何棠心中無限喜悅,她完全不知道爲何秦理會來到這裡,她猜不透何海究竟是怎麼打的電話,怎麼找人求助,她只知道,這陰差陽錯的會面已經將她解救。
是的,何棠就是這麼相信,只是看到秦理的那雙眼睛,她就知道,她得救了。
對秦理來說,能用錢解決的問題,根本就不是問題。
他沒有對何慶國夫妻多說什麼,只是叫馬佑傑將一包人民幣放在了桌上。
“叔叔阿姨,這裡是20萬。”他說,“請取消何棠的婚約,至於何海的醫藥費,我會承擔。
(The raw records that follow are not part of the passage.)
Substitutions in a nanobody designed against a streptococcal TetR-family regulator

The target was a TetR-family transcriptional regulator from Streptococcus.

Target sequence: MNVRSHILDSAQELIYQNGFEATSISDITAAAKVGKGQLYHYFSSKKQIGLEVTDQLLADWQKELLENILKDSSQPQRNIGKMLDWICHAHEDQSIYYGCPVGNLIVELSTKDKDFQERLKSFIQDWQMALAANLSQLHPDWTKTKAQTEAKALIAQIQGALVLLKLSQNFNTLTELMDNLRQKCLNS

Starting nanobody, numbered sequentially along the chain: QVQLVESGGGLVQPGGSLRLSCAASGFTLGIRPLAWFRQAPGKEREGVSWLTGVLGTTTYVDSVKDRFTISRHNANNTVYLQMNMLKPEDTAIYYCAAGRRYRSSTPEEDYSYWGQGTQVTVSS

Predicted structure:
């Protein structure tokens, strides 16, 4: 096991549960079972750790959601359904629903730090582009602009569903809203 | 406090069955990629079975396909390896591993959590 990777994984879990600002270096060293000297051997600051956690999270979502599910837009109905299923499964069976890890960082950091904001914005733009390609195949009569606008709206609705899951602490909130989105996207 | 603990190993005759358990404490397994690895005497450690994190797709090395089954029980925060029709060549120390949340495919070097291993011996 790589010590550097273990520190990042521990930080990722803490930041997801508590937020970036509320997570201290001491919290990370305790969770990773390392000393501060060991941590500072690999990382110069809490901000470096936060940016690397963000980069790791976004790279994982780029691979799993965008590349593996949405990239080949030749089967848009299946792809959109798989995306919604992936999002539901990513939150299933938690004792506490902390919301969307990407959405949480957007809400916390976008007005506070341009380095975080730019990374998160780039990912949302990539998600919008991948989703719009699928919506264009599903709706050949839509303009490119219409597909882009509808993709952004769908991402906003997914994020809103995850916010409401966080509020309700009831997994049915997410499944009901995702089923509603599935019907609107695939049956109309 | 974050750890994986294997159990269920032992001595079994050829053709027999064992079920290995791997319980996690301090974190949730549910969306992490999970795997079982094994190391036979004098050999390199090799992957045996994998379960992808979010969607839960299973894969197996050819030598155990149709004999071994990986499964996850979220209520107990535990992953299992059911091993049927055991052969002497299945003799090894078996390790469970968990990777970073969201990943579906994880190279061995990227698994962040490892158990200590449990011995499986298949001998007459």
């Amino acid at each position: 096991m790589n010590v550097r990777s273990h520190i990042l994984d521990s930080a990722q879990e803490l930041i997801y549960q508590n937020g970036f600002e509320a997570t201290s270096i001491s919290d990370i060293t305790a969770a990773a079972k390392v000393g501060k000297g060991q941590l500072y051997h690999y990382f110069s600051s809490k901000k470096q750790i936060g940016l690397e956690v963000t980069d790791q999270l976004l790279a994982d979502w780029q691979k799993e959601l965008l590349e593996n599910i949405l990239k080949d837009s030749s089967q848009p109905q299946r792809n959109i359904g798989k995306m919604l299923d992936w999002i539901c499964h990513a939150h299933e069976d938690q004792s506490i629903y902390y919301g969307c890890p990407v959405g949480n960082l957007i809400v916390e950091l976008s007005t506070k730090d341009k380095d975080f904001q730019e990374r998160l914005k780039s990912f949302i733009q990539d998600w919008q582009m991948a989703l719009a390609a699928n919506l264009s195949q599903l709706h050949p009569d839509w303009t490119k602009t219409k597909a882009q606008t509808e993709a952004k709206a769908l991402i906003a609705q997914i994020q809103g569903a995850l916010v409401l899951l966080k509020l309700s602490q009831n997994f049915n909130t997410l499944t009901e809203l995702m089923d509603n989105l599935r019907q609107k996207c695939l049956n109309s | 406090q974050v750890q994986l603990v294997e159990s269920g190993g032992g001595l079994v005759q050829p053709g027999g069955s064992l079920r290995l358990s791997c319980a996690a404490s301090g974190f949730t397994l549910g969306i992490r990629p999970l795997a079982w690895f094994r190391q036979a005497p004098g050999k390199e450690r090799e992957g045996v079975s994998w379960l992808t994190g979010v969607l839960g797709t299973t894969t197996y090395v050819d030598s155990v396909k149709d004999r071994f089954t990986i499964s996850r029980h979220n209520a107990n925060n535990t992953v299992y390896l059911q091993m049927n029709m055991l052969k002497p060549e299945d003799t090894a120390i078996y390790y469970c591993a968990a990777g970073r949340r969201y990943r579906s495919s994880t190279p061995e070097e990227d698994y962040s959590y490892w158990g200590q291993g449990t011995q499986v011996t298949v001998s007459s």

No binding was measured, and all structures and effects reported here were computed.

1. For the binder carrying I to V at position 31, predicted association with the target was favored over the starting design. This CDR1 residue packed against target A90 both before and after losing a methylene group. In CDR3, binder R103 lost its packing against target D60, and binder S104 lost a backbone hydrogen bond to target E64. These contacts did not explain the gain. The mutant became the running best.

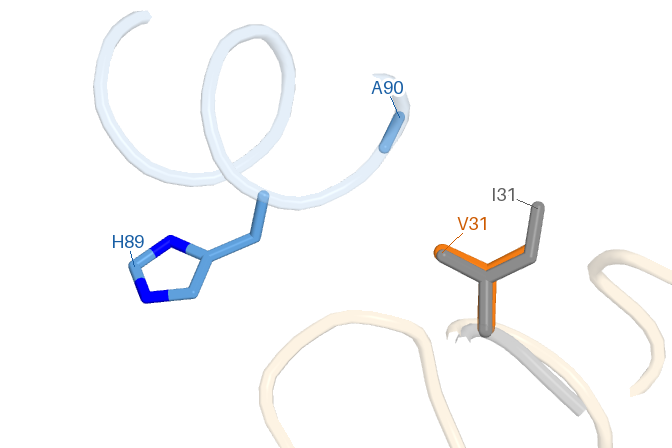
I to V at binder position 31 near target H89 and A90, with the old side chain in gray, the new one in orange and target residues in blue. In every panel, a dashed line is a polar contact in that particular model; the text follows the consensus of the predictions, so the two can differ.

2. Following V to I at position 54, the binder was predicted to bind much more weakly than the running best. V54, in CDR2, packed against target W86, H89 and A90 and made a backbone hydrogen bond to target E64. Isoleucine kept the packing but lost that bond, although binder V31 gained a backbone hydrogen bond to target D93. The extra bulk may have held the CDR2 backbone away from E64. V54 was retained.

”
宋月娥眼睛盯着那包錢,問:“你是誰?你和我們何棠是什麼關係?”
秦理鎮定自若地回答:“我是她在d市的朋友,我叫秦理。”
宋月娥上下打量了一番秦理的身子,低着頭想了想,說:“我們這裡的人最講面子,老章家又是澤土鎮排得上號的人家,現在誰都知道我家小棠今天要和章家兒子訂婚,我們這邊單方面取消,兩家都要被人笑話的。再說了,我們已經收了章家5萬彩禮,這些錢都給小海買藥花光了,要我們賠,我們也賠不出。”
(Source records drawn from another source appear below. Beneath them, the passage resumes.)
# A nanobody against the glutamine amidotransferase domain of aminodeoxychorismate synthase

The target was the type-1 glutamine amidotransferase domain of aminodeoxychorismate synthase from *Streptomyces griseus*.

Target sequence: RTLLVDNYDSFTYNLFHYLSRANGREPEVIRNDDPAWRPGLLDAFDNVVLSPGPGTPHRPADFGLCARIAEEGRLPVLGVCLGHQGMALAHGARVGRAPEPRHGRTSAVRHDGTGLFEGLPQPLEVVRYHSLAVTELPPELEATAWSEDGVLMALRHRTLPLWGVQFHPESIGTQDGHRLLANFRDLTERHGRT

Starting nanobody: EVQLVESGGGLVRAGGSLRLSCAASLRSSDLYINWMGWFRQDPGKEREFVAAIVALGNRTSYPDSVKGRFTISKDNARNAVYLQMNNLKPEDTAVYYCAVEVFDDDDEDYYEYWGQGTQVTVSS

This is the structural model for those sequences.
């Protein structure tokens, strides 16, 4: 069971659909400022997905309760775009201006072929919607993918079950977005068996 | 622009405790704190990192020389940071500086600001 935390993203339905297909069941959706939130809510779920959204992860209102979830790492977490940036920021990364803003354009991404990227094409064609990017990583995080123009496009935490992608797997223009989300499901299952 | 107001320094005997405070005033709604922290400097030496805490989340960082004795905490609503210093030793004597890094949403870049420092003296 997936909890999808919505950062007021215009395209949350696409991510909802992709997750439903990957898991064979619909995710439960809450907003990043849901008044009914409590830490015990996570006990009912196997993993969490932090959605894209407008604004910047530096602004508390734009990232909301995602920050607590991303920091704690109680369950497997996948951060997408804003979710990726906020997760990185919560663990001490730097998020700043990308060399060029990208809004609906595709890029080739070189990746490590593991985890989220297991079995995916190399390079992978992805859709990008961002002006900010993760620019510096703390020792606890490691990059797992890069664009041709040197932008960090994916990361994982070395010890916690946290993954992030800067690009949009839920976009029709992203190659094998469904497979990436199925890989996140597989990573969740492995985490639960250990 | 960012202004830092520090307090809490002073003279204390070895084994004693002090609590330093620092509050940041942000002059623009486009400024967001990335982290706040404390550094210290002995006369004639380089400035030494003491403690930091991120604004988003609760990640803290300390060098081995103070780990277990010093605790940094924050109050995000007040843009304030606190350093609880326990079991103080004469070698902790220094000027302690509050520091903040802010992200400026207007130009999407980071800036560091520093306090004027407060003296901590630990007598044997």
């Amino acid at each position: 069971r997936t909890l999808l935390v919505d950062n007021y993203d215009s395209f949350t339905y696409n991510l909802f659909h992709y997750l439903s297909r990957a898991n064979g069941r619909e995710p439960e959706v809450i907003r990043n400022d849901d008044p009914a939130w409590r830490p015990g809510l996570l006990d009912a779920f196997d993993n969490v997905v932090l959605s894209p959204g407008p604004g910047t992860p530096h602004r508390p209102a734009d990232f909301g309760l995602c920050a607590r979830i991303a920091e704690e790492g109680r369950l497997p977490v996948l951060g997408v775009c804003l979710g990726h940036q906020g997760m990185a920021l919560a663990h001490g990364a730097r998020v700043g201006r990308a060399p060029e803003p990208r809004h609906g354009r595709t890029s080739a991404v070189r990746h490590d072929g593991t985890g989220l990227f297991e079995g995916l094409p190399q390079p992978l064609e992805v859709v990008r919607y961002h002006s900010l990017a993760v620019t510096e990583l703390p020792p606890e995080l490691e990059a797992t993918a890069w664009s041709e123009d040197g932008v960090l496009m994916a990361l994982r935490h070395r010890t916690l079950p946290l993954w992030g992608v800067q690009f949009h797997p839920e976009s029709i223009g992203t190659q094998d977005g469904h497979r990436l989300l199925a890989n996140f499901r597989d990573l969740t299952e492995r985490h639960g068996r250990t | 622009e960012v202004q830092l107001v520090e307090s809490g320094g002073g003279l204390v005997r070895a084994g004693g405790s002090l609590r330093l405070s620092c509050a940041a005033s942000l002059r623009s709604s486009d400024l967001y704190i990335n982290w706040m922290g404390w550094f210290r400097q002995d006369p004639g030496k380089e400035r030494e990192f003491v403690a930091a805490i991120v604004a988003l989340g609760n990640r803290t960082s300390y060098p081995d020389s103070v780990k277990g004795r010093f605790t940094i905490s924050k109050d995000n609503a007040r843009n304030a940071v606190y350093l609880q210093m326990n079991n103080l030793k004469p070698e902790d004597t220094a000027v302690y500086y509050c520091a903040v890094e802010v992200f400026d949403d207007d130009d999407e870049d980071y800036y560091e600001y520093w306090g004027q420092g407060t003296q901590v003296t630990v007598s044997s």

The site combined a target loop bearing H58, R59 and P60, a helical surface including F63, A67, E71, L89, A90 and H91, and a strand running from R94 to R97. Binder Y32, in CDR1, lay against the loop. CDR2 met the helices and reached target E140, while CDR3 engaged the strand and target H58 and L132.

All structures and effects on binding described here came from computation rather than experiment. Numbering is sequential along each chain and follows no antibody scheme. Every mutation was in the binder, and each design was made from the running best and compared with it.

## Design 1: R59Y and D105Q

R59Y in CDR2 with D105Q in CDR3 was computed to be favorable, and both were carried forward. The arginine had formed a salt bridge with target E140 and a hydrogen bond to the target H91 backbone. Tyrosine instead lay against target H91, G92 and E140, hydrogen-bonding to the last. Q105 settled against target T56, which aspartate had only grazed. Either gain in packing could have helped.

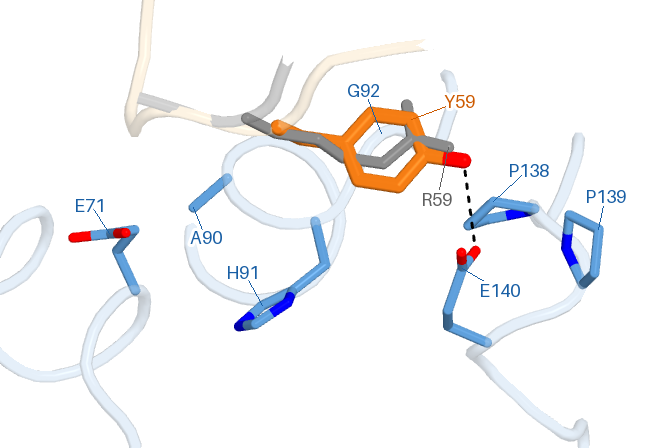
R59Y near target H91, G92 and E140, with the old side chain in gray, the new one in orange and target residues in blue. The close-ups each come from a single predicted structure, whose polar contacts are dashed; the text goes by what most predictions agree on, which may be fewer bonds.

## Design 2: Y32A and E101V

秦理面不改色地說:“我再給你們10萬,你們把章家的彩禮錢還了,另給對方5萬做補償。”
宋月娥:“……”
何慶國在邊上不敢吱聲,心裡是慶幸得要命,他悄悄拉了拉宋月娥的衣角,被她揮手甩開。
她說:“你現在把話說得好聽,到時候大家都知道小棠和章波取消了婚約,你又不負擔我們小海的醫藥費了,怎麼辦?這種事口說無憑,必須要立下字據。”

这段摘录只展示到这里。